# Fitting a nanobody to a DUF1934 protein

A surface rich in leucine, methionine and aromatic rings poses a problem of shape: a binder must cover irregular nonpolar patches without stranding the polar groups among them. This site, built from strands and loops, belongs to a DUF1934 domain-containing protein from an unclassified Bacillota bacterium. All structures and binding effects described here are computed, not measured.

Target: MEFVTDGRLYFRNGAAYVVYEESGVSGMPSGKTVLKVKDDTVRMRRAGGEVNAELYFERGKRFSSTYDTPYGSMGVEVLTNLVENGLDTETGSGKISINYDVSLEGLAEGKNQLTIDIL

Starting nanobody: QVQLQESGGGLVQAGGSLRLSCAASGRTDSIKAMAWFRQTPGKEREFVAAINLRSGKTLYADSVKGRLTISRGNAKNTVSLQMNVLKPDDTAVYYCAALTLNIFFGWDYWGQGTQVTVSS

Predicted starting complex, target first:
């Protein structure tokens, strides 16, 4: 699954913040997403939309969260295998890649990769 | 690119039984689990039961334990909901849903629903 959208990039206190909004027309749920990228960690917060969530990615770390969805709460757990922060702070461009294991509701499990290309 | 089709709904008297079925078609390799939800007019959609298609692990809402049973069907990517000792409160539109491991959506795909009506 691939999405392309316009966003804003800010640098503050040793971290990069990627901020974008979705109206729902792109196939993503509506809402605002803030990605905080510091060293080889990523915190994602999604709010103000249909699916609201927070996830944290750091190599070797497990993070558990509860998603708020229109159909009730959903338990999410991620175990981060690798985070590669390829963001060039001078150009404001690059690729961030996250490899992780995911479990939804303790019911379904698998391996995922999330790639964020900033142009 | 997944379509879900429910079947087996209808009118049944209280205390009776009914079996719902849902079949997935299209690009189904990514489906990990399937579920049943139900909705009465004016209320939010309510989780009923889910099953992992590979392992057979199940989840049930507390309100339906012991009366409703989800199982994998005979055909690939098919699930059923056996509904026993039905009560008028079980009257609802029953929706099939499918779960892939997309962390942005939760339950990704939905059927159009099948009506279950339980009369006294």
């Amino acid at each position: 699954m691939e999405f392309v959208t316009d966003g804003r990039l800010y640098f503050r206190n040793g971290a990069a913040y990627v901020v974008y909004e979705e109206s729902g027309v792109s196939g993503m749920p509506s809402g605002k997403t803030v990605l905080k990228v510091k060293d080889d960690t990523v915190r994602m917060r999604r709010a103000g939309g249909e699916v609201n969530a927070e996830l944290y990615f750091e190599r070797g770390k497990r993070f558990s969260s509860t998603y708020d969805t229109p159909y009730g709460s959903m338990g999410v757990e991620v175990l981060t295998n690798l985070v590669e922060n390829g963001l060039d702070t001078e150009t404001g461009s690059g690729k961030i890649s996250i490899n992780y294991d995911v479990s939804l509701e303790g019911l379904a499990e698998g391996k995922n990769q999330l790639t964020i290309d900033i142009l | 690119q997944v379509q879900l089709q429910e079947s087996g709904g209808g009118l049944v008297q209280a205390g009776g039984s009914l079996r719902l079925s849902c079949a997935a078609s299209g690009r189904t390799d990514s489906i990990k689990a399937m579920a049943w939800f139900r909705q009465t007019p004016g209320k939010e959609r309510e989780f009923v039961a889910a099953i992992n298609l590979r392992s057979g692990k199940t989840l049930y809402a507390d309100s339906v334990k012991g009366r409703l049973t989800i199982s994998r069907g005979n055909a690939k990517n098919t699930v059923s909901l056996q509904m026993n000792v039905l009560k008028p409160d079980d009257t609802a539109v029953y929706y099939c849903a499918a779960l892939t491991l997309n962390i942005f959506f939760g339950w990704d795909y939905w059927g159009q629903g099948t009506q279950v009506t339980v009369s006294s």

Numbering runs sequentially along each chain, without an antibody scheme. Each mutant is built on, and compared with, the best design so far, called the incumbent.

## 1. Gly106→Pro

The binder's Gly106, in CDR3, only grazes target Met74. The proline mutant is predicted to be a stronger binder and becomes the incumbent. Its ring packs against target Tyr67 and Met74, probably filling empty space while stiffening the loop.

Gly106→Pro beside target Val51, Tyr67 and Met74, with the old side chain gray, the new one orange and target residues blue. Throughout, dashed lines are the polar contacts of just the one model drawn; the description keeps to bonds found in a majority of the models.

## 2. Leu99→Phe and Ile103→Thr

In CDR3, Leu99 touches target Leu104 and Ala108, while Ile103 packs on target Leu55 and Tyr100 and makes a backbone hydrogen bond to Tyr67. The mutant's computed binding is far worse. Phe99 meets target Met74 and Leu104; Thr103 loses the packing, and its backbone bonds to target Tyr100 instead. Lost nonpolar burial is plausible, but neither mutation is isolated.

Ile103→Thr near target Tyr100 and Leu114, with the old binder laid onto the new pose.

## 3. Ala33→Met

==

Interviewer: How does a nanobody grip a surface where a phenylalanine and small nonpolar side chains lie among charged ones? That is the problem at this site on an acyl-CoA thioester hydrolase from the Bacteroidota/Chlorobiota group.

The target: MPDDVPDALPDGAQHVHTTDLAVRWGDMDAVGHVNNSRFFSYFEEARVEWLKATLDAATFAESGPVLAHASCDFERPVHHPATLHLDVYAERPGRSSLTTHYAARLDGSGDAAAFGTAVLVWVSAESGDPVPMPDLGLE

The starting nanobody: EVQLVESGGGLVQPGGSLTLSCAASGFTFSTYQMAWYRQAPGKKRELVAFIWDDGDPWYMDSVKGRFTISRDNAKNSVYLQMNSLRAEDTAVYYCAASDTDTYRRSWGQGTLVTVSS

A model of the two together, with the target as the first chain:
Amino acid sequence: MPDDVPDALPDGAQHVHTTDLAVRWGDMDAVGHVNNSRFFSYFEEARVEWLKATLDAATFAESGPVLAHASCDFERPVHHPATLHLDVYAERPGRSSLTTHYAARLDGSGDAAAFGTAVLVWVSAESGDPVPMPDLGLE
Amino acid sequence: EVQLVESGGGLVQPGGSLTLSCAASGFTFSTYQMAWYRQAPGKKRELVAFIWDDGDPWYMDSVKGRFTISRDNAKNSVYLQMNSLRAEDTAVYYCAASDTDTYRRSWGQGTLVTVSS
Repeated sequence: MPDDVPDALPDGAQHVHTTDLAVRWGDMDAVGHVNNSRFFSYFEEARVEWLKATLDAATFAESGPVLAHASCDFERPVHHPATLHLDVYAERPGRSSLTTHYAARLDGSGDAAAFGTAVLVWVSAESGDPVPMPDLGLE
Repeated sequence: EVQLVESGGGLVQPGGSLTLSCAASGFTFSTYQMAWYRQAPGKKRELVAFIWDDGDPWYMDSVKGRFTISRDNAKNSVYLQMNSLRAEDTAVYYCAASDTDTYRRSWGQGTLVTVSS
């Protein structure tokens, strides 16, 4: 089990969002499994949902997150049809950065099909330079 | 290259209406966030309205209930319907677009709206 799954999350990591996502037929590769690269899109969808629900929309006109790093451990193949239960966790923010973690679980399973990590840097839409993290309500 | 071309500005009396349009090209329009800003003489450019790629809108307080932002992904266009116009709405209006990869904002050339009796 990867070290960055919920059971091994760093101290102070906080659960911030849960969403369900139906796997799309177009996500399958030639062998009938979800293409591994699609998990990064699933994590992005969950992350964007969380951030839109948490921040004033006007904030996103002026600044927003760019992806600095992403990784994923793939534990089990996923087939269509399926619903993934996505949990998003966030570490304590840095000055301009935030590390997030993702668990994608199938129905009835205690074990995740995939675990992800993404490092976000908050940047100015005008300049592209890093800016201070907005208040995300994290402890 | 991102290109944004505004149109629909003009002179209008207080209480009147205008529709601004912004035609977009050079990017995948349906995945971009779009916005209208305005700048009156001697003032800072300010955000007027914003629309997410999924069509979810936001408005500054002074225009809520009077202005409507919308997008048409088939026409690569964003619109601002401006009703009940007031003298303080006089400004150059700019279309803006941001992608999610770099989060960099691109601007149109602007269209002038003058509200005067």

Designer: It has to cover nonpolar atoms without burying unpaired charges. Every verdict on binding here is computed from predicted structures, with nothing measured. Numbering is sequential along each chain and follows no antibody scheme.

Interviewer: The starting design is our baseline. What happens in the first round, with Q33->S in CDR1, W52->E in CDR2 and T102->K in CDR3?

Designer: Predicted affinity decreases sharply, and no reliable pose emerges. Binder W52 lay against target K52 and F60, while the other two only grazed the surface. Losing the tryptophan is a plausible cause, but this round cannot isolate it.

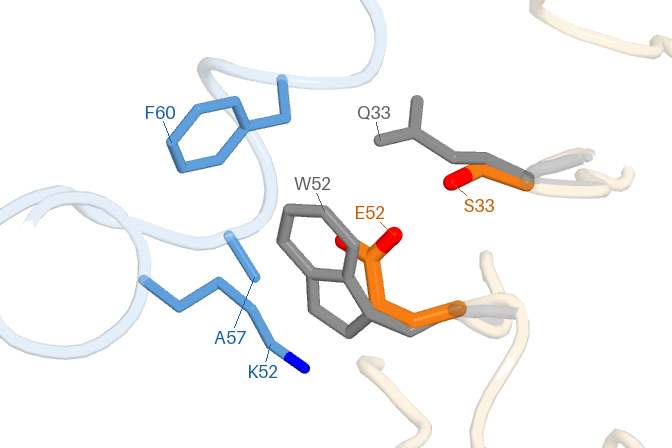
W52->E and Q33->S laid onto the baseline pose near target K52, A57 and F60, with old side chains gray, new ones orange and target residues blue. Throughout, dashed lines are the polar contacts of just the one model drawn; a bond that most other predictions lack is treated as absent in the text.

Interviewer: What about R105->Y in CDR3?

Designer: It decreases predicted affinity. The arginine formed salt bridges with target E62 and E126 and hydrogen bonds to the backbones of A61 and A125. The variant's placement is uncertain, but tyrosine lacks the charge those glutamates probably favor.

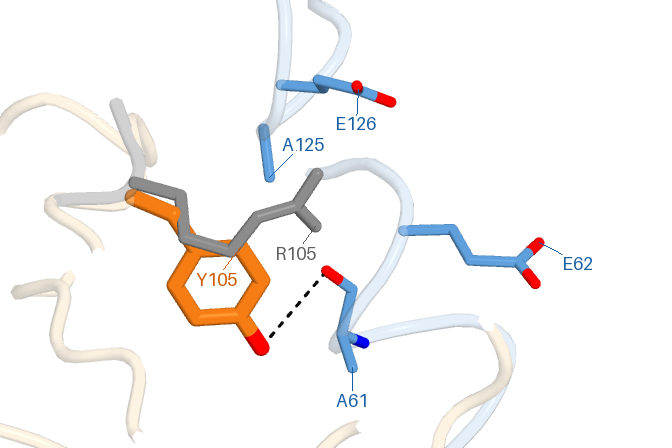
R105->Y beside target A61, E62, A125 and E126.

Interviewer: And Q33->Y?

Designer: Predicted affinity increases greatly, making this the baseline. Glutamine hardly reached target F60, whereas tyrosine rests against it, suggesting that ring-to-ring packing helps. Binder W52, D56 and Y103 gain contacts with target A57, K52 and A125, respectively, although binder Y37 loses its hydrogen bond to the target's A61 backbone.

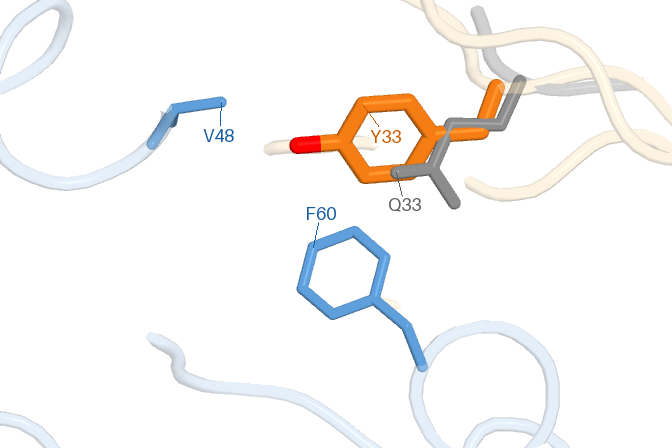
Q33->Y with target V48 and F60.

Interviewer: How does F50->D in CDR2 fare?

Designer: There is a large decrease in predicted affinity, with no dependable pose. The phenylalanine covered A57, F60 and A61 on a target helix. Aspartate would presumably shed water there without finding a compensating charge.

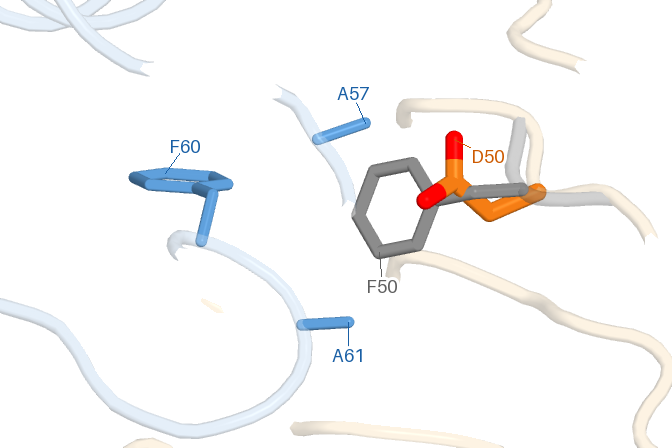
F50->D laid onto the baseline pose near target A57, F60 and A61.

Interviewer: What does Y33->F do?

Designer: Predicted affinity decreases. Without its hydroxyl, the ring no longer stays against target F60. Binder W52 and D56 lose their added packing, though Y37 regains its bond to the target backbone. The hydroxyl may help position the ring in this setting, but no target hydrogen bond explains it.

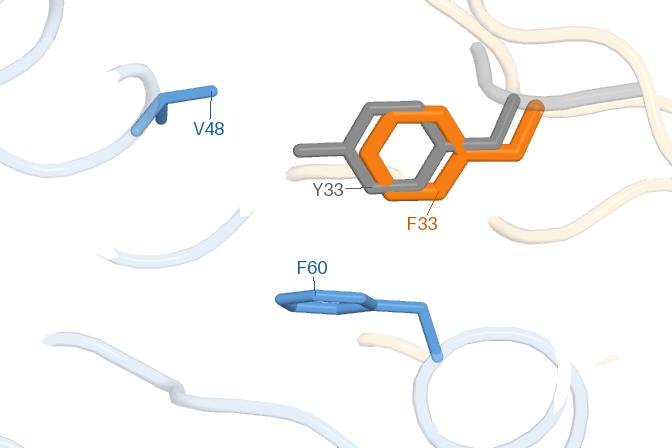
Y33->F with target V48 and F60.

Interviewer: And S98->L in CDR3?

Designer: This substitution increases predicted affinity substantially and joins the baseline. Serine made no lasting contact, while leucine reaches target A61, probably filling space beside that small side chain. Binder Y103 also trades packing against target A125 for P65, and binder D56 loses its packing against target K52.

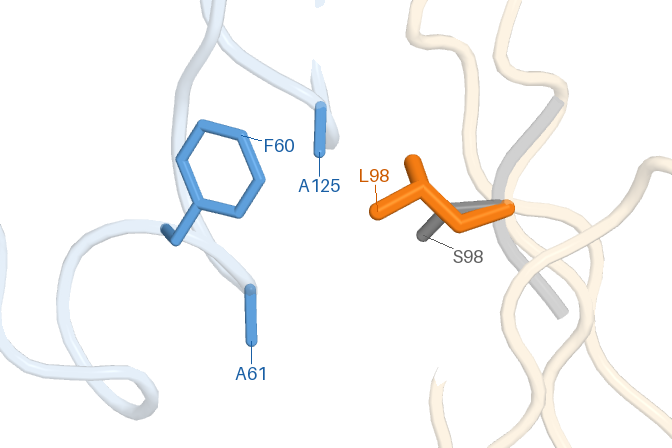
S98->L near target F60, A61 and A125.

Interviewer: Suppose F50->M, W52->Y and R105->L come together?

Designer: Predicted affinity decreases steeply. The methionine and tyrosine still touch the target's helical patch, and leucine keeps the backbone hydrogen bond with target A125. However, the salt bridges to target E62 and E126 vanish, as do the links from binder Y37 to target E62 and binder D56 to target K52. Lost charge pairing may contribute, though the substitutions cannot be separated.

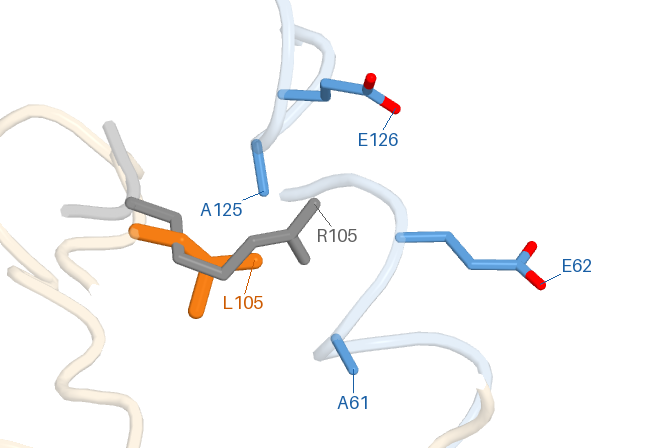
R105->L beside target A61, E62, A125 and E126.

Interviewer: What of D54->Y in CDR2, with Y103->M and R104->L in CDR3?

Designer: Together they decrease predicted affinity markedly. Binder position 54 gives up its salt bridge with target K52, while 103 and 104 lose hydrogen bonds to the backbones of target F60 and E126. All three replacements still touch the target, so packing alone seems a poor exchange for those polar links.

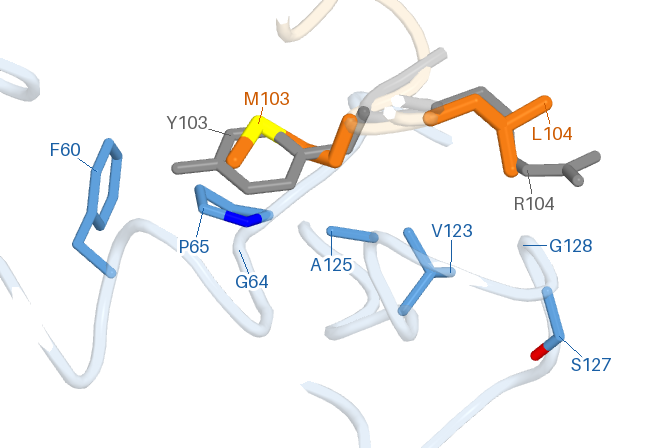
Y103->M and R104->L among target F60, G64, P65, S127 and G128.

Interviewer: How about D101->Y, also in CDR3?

* * *

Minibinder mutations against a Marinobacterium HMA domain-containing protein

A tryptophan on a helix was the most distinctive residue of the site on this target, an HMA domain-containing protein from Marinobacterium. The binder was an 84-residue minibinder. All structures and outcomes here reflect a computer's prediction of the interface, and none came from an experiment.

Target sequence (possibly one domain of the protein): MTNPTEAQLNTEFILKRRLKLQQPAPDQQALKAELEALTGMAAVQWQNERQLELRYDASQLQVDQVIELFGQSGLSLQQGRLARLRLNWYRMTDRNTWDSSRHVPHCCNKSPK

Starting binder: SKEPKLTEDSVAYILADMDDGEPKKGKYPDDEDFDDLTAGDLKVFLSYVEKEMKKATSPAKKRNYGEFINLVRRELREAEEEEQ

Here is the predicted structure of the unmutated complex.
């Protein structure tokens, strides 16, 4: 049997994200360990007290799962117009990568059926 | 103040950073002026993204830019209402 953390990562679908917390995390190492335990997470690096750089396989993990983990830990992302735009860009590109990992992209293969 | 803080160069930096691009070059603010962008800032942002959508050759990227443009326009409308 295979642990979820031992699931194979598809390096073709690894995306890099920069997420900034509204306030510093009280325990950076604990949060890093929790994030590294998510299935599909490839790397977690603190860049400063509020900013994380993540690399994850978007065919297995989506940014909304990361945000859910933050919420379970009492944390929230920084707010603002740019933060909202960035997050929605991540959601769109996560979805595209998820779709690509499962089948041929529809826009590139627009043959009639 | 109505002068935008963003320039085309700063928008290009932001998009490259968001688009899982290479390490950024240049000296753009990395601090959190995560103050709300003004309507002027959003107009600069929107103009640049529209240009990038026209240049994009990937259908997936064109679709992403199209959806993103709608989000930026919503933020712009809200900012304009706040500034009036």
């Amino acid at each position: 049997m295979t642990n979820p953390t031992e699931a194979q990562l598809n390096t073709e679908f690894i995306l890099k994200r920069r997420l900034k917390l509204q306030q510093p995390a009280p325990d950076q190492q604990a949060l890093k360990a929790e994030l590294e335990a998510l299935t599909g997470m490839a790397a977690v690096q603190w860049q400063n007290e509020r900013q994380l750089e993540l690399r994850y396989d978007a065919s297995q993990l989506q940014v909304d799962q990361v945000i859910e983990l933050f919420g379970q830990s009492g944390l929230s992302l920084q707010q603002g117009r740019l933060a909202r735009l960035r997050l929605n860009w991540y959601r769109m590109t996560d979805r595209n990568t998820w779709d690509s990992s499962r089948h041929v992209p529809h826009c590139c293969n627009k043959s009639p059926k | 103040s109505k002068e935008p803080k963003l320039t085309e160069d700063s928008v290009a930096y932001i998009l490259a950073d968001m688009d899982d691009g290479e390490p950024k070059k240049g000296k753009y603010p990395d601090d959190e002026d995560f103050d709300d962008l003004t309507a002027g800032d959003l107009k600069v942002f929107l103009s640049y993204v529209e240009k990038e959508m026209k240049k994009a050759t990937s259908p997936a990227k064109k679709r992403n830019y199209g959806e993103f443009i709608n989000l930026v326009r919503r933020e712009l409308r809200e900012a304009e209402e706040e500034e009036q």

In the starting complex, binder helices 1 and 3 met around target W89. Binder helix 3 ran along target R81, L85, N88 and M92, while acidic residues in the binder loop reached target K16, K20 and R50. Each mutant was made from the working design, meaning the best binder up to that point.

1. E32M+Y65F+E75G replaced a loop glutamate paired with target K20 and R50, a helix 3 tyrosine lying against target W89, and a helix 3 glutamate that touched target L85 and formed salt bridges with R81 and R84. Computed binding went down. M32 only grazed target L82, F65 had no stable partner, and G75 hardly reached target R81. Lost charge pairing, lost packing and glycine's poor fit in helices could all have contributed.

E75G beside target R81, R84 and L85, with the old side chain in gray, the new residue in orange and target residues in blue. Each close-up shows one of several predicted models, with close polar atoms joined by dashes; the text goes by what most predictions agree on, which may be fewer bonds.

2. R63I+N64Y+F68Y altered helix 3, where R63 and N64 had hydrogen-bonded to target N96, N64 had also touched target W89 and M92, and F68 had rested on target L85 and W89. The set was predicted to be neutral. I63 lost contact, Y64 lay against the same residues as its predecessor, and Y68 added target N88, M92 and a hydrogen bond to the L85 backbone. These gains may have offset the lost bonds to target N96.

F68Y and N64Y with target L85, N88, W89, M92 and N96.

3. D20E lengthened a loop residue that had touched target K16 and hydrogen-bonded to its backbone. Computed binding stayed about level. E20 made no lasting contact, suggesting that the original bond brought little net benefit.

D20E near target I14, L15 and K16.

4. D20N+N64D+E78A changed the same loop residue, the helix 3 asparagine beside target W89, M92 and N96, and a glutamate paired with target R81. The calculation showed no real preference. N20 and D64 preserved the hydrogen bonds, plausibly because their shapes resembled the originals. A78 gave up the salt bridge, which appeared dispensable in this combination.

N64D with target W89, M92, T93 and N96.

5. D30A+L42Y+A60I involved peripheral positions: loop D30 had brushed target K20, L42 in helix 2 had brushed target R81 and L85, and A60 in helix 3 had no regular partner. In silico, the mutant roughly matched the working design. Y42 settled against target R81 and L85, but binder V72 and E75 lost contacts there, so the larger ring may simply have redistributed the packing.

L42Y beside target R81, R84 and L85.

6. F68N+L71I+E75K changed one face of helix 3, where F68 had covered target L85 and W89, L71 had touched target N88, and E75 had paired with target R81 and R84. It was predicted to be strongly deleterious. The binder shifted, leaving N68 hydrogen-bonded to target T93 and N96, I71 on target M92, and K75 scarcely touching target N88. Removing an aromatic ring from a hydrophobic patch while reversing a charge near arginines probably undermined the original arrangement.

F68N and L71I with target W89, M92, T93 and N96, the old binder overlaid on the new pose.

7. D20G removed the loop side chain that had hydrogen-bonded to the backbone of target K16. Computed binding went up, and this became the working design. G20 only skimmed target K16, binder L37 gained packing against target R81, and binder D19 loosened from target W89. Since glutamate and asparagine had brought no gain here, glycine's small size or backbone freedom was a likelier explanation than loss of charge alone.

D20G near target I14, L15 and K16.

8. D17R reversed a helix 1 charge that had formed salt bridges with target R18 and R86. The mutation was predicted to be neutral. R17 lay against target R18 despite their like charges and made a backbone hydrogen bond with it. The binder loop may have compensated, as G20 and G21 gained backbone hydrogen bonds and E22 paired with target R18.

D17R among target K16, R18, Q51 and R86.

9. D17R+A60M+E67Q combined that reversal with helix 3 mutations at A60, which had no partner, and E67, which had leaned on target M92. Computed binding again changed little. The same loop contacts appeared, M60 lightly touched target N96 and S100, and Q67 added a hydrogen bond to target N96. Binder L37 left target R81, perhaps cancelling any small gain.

## What the task requires
Return only the stretch of the material above from the line holding "D20G near target I14, L15 and K16." through the line holding "9. D17R+A60M+E67Q combined", copied exactly.

## Response
D20G near target I14, L15 and K16.

8. D17R reversed a helix 1 charge that had formed salt bridges with target R18 and R86. The mutation was predicted to be neutral. R17 lay against target R18 despite their like charges and made a backbone hydrogen bond with it. The binder loop may have compensated, as G20 and G21 gained backbone hydrogen bonds and E22 paired with target R18.

D17R among target K16, R18, Q51 and R86.

9. D17R+A60M+E67Q combined that reversal with helix 3 mutations at A60, which had no partner, and E67, which had leaned on target M92. Computed binding again changed little. The same loop contacts appeared, M60 lightly touched target N96 and S100, and Q67 added a hydrogen bond to target N96. Binder L37 left target R81, perhaps cancelling any small gain.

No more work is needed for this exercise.